The use of popular songs in commercials has been much maligned, and rightly so. I don’t mean when a relatively new tune by a relatively unknown band is used in an ad. The landscape of the music industry has changed so dramatically that I realize an up-and-coming group has to find new ways to get exposure. This would have once raised the hackles of my Punk Rock Sensibilities, but I’ve mellowed with age. I still wanna strangle whichever Chevy exec greenlighted the “This Is Our Country” ads, though.
What I’m really referring to is commercials that use very popular songs of the past. Songs that were huge hits, are still played constantly on the radio, but are nonetheless co-opted for ad campaigns. There’s a whole generation of kids who probably think Who’s Next was penned as an album-length homage to Nissan. But hey, I’m sure Pete Townshend really needed the cash.
However, at the same time that I hate Robert Plant transforming into a Cadillac spokesman, I’m not 100 percent sure this is any worse than the commercials of my youth. Back then, music was generally used in commercials in one of three ways:
1) A new, snazzy jingle about your wonderful product. Usually sung by a full-throated man or woman, or in the most hateful example, a chorus of screaming kids. *shudder* 2) An old standard that commented on the action in the commercial, however vaguely. This would almost never be the original version of the song, but performed by a Generic Commercial Crooner, invariably off screen. 3) A popular song with rewritten lyrics.
And this last example haunts me to this day. Because I watched a bajillion hours of TV as a kid, I have tattooed on my brain alternate versions of famous songs. And when I hear these particular songs, I immediately think of the ad-altered versions.
My favorite example was by Wendy’s. This commercial features Kool and the Gang reworking their hit “Celebration” to laud the arrival of Crispy Chicken Nuggets. I have no idea what it was about this commercial that made such a huge subliminal impression on me. As you’ll see below, there’s nothing particular outstanding about it. Unless you consider a guy juggling chicken nugget boxes outstanding.
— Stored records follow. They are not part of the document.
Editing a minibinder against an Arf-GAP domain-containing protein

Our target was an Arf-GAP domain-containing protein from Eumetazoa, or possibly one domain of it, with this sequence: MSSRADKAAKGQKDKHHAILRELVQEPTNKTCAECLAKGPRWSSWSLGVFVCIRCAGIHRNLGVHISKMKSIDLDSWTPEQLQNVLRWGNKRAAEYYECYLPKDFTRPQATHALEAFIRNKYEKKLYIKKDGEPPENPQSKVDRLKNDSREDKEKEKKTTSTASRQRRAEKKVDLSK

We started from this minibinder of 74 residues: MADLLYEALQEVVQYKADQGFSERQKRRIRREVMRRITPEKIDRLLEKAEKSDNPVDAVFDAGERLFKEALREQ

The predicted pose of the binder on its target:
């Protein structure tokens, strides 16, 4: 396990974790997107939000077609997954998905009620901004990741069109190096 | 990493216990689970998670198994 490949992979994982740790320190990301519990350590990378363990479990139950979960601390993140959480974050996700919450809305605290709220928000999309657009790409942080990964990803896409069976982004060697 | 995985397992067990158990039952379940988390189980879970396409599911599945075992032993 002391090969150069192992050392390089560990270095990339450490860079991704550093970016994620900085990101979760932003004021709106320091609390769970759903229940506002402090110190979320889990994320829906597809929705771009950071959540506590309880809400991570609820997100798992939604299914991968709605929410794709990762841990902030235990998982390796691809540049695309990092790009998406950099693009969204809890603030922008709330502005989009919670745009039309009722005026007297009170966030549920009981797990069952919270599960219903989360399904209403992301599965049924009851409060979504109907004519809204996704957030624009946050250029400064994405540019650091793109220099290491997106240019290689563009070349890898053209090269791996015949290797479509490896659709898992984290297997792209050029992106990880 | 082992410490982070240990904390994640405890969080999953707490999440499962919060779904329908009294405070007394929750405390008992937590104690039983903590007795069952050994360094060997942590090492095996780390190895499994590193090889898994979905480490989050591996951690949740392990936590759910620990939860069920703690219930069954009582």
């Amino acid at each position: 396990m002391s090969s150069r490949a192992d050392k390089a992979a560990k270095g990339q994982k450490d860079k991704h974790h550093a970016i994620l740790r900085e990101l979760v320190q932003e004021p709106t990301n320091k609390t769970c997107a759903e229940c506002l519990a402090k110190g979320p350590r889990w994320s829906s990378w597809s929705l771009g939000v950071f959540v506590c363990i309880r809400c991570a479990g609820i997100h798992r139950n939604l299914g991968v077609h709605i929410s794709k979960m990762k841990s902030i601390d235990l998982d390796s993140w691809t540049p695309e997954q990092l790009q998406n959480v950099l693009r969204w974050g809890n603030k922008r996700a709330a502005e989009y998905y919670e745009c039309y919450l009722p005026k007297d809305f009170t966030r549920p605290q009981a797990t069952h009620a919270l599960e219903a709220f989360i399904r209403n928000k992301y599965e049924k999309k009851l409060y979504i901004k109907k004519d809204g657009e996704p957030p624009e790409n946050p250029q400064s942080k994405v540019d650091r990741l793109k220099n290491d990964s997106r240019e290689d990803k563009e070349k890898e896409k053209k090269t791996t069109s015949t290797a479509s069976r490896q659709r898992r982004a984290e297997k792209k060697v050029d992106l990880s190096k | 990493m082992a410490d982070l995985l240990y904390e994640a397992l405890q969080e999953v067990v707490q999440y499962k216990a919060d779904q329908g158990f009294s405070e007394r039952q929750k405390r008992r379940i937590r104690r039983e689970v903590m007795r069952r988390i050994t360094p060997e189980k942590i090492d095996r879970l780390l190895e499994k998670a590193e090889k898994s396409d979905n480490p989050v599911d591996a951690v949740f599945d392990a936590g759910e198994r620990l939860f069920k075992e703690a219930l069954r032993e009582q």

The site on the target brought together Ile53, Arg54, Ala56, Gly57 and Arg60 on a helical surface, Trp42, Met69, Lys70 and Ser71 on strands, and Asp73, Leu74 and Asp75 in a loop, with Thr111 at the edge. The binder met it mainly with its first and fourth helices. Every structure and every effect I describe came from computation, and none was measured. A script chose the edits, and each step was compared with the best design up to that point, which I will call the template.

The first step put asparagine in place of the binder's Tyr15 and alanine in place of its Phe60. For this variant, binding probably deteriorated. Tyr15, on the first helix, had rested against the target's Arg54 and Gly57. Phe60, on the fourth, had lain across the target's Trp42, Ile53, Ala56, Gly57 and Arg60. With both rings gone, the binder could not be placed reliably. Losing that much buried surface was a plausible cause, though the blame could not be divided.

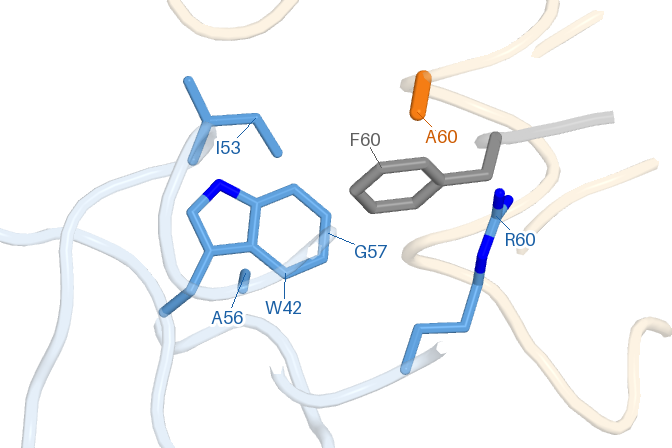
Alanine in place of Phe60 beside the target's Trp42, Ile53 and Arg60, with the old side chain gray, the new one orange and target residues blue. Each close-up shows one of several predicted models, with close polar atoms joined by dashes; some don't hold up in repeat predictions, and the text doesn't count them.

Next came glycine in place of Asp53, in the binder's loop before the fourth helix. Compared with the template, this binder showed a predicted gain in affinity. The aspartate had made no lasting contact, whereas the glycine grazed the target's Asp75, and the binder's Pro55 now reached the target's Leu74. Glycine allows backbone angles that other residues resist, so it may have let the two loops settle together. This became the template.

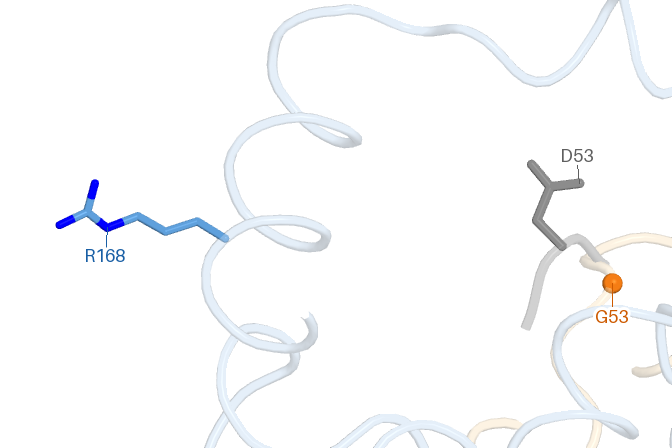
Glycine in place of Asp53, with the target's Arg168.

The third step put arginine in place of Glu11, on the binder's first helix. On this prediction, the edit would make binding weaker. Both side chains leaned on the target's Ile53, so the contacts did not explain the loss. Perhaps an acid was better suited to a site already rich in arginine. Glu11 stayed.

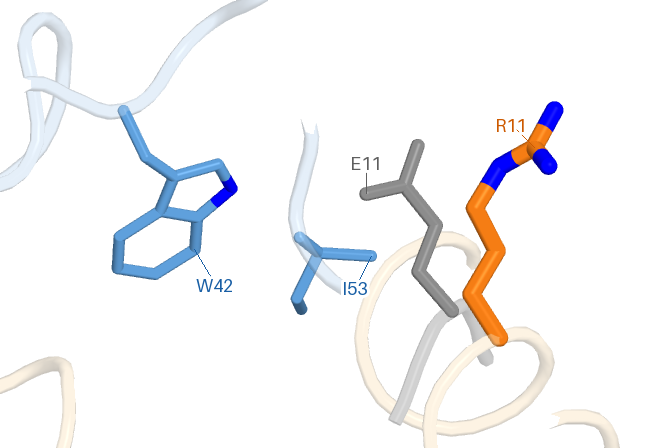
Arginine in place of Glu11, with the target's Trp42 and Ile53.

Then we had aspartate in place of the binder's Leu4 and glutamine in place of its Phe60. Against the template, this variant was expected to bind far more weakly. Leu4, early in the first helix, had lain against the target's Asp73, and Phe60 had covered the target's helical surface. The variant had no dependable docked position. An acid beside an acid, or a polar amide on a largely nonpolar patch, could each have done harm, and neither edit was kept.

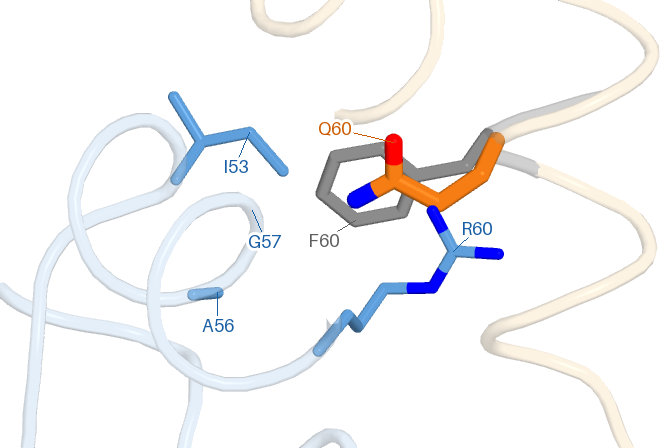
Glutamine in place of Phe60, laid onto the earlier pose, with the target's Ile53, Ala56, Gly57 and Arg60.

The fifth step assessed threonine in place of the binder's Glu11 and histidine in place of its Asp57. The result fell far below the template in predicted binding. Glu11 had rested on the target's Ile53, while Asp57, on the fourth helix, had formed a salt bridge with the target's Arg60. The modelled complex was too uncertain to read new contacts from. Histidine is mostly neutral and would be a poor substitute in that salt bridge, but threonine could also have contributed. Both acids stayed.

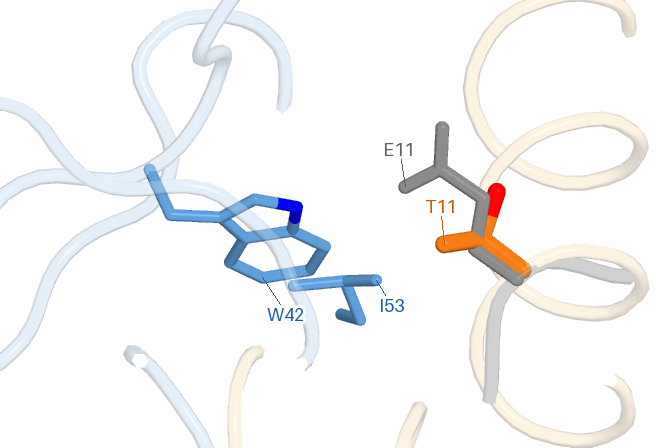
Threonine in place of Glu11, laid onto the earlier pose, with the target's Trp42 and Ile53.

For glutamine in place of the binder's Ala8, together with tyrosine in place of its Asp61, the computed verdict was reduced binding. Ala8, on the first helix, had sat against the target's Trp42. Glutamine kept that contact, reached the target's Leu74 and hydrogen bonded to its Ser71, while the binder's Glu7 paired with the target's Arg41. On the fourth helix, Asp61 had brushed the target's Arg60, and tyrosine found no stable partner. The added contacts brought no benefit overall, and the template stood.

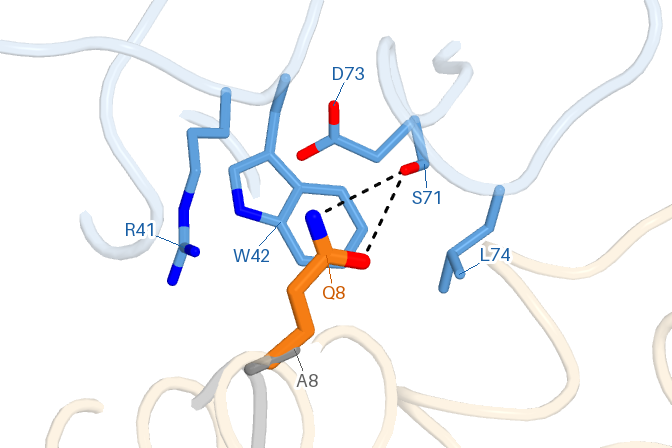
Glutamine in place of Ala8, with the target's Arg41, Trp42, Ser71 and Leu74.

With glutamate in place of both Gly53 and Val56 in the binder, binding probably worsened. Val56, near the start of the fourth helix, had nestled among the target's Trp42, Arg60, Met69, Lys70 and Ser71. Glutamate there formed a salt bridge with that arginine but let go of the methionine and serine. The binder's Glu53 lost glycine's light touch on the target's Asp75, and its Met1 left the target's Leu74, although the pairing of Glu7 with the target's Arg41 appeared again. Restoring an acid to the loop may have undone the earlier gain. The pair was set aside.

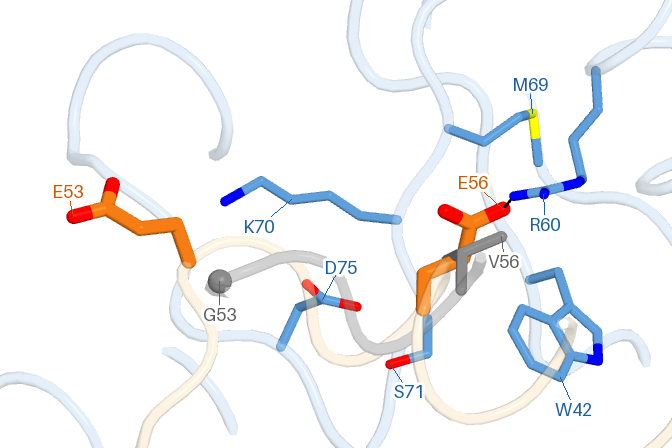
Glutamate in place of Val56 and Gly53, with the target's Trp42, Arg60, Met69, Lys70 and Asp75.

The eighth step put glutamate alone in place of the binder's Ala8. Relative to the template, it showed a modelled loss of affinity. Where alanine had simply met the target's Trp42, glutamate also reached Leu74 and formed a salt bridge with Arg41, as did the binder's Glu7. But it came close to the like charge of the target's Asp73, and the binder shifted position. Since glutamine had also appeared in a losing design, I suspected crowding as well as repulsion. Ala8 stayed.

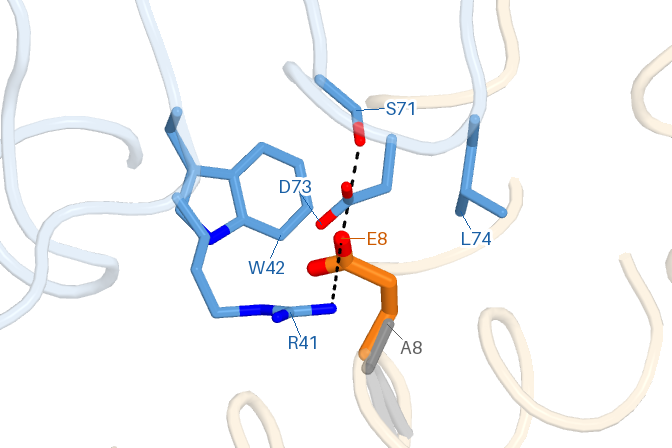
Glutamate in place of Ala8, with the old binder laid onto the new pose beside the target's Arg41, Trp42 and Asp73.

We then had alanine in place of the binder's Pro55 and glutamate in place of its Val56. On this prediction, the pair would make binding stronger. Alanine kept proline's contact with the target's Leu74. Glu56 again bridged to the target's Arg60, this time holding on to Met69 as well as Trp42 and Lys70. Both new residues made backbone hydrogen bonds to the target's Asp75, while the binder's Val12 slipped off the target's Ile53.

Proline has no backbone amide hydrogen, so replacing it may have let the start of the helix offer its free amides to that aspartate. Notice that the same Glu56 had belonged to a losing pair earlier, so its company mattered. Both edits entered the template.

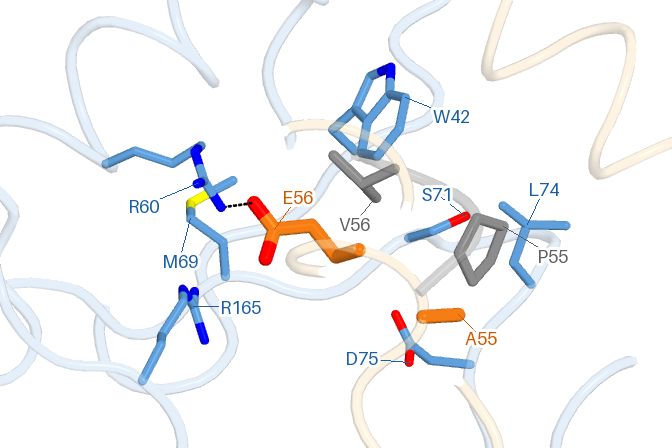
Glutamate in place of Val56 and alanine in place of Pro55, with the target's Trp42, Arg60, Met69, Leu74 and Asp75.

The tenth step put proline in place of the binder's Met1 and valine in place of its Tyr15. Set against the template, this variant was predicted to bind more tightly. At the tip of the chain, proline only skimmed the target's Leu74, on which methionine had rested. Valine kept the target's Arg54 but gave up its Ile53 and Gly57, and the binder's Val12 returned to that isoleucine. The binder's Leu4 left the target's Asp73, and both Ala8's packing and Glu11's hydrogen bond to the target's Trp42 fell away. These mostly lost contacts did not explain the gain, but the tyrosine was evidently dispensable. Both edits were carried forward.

Regardless, this commercial became imprinted on my psyche. It’s inexplicably famous in my household. To this day, whenever me or any of my brothers hear this song, we sing along There’s a party goin on right here/Crispy Chicken Nuggets are new and here this year…
I am equal parts delighted and disappointed that I was able to find this ad on YouTube. Because in my memory, this ad was like one of those borderline racist McDonalds commercials, with lots of black folk shufflin’ and jivin’, double dutchin’ and eatin’ fast food. Which is pretty much what The Media told us all black people did in the 1980s. That, and live in beautiful Brooklyn brownstones with broods of preternaturally witty children.
This video will prove that my memory was inaccurate. In fact, you’ll see it’s mostly white people dancing like idiots. You will, however, see some preteen popping and locking, because it was impossible to show a black kid in a commercial in the 1980s and have him not breakdance.
I don’t expect you, the reader, to see anything special in this ad. But if for some reason you do, please let me know what it is so I can finally find out why it haunts my dreams.